§ **Assignment**
When the string "chains" is part of a line in the data below, report the whole line.

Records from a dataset

== == ==

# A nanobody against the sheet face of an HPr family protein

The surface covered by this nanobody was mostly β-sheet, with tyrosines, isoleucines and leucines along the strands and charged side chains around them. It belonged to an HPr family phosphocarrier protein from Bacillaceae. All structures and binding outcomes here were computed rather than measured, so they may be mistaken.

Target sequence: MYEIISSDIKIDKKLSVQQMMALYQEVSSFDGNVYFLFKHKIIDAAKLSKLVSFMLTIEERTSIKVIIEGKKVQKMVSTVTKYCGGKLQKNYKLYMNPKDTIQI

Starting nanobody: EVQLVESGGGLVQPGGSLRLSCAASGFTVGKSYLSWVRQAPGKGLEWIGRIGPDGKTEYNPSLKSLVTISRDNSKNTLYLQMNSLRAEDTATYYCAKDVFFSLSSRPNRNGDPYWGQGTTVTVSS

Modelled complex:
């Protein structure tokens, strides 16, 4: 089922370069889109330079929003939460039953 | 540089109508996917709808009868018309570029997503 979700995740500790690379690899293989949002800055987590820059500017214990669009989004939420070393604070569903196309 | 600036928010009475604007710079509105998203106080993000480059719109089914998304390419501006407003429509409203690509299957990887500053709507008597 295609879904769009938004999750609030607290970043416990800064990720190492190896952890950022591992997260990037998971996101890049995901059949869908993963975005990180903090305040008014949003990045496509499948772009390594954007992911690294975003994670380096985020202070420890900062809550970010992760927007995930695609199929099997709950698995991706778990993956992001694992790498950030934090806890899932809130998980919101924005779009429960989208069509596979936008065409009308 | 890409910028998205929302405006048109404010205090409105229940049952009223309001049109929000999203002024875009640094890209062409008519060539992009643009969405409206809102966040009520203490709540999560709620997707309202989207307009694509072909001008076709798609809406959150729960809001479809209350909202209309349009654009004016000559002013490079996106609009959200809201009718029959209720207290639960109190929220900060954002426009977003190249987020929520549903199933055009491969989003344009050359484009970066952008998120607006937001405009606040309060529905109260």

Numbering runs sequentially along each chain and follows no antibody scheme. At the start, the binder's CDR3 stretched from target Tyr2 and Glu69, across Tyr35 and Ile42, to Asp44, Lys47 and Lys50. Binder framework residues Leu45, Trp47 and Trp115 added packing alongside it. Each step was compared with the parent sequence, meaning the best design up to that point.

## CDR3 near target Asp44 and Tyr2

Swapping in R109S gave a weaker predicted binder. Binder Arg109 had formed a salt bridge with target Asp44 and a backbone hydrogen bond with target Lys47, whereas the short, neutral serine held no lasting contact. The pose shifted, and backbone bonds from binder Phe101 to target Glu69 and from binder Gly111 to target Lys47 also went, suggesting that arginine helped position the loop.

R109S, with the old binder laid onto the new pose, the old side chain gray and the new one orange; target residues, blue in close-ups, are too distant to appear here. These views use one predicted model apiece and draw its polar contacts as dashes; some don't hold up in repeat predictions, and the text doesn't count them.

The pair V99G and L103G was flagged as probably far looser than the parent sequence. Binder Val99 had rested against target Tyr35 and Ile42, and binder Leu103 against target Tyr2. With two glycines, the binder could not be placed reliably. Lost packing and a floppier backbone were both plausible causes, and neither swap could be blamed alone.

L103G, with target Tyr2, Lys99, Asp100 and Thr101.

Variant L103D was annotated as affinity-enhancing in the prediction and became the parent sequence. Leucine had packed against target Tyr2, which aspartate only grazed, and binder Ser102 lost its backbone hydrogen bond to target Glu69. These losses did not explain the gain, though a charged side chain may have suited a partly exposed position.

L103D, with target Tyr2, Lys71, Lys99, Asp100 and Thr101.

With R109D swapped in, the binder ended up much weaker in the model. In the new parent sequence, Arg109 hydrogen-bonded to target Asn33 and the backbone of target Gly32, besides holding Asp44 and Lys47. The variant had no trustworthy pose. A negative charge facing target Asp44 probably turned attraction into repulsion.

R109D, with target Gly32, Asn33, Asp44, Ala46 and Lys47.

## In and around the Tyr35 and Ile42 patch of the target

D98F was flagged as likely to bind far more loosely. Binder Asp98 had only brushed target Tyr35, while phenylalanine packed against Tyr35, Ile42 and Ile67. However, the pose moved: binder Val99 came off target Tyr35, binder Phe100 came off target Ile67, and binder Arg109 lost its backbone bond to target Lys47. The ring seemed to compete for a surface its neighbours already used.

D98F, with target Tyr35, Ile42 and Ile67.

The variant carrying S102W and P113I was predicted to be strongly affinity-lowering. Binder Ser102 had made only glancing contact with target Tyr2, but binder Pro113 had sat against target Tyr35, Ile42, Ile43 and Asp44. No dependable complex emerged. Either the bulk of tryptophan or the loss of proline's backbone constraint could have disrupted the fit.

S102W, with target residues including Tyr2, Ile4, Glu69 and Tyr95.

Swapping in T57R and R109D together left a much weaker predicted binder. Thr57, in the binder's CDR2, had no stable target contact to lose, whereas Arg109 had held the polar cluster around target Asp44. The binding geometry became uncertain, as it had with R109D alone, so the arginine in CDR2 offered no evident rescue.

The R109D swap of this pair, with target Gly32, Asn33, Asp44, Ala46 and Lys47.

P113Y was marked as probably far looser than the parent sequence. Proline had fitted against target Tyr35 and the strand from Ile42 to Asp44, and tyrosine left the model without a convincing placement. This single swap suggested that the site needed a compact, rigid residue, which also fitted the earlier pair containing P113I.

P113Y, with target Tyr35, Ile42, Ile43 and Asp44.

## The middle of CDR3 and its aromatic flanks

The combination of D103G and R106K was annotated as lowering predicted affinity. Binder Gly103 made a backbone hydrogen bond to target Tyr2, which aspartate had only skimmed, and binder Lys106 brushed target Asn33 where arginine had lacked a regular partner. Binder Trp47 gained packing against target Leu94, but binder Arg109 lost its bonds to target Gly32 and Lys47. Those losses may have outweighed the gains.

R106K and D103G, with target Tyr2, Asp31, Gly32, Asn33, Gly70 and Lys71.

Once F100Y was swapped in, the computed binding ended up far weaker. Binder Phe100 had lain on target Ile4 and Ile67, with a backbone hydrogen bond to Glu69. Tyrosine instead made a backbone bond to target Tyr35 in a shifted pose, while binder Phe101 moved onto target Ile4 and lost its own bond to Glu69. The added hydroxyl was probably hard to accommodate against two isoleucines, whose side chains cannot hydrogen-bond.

== == ==

§ **Response to this task**
The surface covered by this nanobody was mostly β-sheet, with tyrosines, isoleucines and leucines along the strands and charged side chains around them. It belonged to an HPr family phosphocarrier protein from Bacillaceae. All structures and binding outcomes here were computed rather than measured, so they may be mistaken.
Once F100Y was swapped in, the computed binding ended up far weaker. Binder Phe100 had lain on target Ile4 and Ile67, with a backbone hydrogen bond to Glu69. Tyrosine instead made a backbone bond to target Tyr35 in a shifted pose, while binder Phe101 moved onto target Ile4 and lost its own bond to Glu69. The added hydroxyl was probably hard to accommodate against two isoleucines, whose side chains cannot hydrogen-bond.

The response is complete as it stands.